--- Dataset content ---

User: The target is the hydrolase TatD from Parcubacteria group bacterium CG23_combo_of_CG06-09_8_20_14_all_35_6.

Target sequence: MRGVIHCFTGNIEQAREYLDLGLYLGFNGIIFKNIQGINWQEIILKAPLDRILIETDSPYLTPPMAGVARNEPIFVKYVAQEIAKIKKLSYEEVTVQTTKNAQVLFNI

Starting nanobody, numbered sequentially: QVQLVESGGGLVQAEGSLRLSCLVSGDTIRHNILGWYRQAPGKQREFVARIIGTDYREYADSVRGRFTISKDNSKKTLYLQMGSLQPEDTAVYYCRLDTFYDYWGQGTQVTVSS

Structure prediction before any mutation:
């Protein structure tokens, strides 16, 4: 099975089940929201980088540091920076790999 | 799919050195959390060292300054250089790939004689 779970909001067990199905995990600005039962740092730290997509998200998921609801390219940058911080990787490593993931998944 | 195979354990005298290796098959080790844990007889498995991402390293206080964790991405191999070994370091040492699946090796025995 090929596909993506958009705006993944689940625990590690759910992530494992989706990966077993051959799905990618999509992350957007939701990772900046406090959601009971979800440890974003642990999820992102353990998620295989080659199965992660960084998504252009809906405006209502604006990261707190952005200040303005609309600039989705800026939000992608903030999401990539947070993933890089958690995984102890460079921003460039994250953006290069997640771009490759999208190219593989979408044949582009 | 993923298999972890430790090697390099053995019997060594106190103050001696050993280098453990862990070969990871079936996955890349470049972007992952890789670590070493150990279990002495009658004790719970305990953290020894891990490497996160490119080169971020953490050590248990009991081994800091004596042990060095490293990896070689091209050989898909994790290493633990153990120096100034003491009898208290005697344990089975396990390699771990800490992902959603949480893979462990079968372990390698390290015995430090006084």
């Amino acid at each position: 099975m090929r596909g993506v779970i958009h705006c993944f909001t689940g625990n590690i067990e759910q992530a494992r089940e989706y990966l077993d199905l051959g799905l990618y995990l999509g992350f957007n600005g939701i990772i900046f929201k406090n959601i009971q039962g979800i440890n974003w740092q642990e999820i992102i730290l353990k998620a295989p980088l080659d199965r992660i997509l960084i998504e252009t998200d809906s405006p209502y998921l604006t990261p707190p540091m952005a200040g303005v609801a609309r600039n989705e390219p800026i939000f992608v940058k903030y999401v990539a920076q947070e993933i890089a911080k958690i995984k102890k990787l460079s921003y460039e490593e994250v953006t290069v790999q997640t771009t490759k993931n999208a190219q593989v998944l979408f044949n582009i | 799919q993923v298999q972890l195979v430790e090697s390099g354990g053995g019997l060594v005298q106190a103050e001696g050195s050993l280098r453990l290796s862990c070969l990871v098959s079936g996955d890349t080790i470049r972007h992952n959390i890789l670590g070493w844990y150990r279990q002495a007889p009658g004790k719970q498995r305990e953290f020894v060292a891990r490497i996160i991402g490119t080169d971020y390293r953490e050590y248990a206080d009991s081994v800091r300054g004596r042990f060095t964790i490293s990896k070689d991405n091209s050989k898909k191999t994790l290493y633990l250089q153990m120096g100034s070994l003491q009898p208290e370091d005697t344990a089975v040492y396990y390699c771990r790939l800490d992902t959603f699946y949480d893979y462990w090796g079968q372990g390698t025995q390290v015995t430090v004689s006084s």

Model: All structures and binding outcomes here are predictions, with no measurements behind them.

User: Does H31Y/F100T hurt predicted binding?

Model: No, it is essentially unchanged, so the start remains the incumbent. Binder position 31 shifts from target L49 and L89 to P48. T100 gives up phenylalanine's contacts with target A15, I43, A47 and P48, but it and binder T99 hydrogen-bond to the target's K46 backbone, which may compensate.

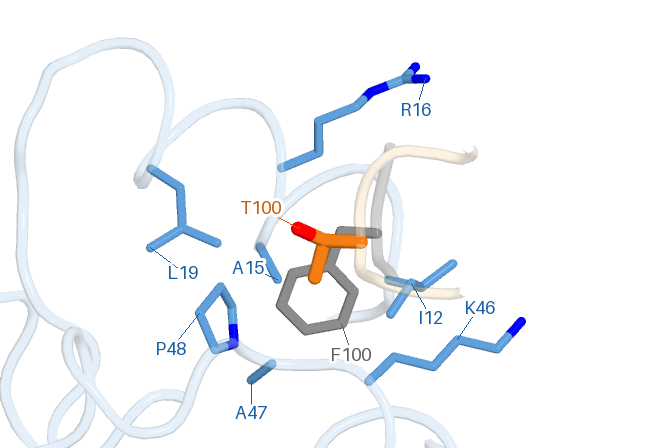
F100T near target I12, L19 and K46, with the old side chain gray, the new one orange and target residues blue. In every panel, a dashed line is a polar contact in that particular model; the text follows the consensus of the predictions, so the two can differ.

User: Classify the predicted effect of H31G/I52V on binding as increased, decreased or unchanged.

---
--- Dataset content ---

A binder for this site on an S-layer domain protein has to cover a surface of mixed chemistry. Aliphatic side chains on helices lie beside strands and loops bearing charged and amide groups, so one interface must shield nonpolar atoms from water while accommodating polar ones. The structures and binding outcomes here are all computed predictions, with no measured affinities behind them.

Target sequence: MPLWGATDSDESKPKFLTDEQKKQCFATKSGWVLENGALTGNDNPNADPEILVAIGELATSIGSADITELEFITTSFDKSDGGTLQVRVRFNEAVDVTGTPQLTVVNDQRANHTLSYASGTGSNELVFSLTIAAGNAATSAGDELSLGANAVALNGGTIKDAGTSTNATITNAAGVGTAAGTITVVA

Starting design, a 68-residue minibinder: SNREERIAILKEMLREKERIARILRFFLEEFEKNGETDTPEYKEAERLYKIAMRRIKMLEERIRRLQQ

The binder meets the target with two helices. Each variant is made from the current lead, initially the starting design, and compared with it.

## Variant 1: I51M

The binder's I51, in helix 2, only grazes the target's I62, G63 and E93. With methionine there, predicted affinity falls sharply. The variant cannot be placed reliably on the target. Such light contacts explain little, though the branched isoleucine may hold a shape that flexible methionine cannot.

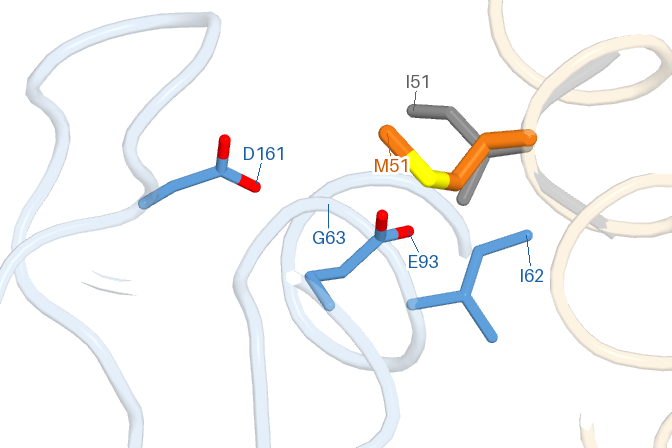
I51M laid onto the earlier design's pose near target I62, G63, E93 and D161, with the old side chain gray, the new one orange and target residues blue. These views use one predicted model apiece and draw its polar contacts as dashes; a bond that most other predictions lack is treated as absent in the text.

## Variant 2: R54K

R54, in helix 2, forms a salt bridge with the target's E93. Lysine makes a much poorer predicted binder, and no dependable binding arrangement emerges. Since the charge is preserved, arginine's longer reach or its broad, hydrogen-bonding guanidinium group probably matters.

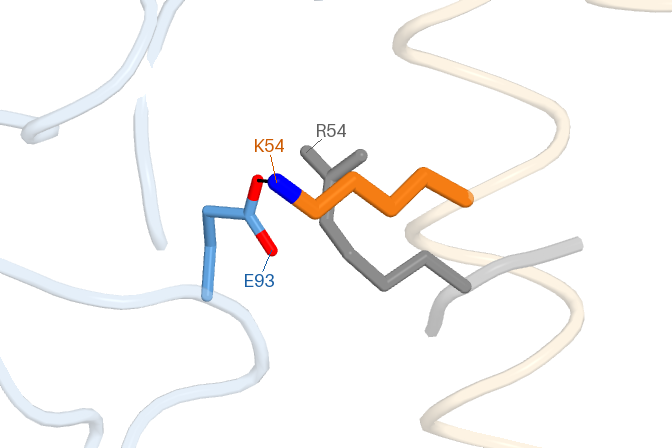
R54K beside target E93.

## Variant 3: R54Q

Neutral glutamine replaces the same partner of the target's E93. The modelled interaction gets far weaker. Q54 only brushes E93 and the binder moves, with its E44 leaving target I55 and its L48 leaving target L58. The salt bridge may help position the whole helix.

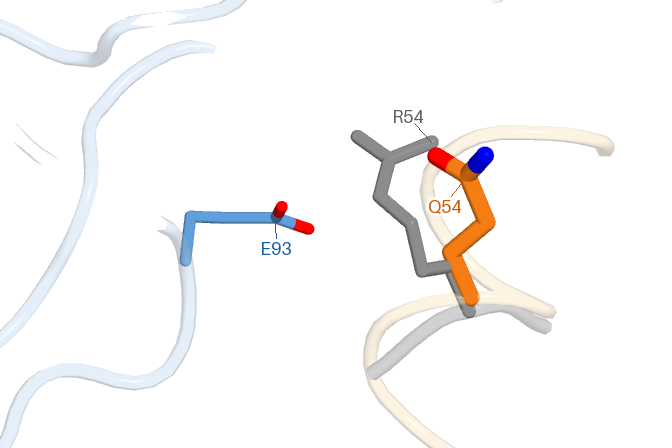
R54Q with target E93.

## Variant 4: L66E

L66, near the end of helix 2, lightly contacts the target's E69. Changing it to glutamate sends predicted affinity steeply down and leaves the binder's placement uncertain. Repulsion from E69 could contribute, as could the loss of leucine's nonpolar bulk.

---

### Work instruction
Once you reach the line with "acid at each" in the data above, copy it and every line after it exactly, up to and including the line with "Model: No, it".

### Solution
């Amino acid at each position: 099975m090929r596909g993506v779970i958009h705006c993944f909001t689940g625990n590690i067990e759910q992530a494992r089940e989706y990966l077993d199905l051959g799905l990618y995990l999509g992350f957007n600005g939701i990772i900046f929201k406090n959601i009971q039962g979800i440890n974003w740092q642990e999820i992102i730290l353990k998620a295989p980088l080659d199965r992660i997509l960084i998504e252009t998200d809906s405006p209502y998921l604006t990261p707190p540091m952005a200040g303005v609801a609309r600039n989705e390219p800026i939000f992608v940058k903030y999401v990539a920076q947070e993933i890089a911080k958690i995984k102890k990787l460079s921003y460039e490593e994250v953006t290069v790999q997640t771009t490759k993931n999208a190219q593989v998944l979408f044949n582009i | 799919q993923v298999q972890l195979v430790e090697s390099g354990g053995g019997l060594v005298q106190a103050e001696g050195s050993l280098r453990l290796s862990c070969l990871v098959s079936g996955d890349t080790i470049r972007h992952n959390i890789l670590g070493w844990y150990r279990q002495a007889p009658g004790k719970q498995r305990e953290f020894v060292a891990r490497i996160i991402g490119t080169d971020y390293r953490e050590y248990a206080d009991s081994v800091r300054g004596r042990f060095t964790i490293s990896k070689d991405n091209s050989k898909k191999t994790l290493y633990l250089q153990m120096g100034s070994l003491q009898p208290e370091d005697t344990a089975v040492y396990y390699c771990r790939l800490d992902t959603f699946y949480d893979y462990w090796g079968q372990g390698t025995q390290v015995t430090v004689s006084s």

Model: All structures and binding outcomes here are predictions, with no measurements behind them.

User: Does H31Y/F100T hurt predicted binding?

Model: No, it is essentially unchanged, so the start remains the incumbent. Binder position 31 shifts from target L49 and L89 to P48. T100 gives up phenylalanine's contacts with target A15, I43, A47 and P48, but it and binder T99 hydrogen-bond to the target's K46 backbone, which may compensate.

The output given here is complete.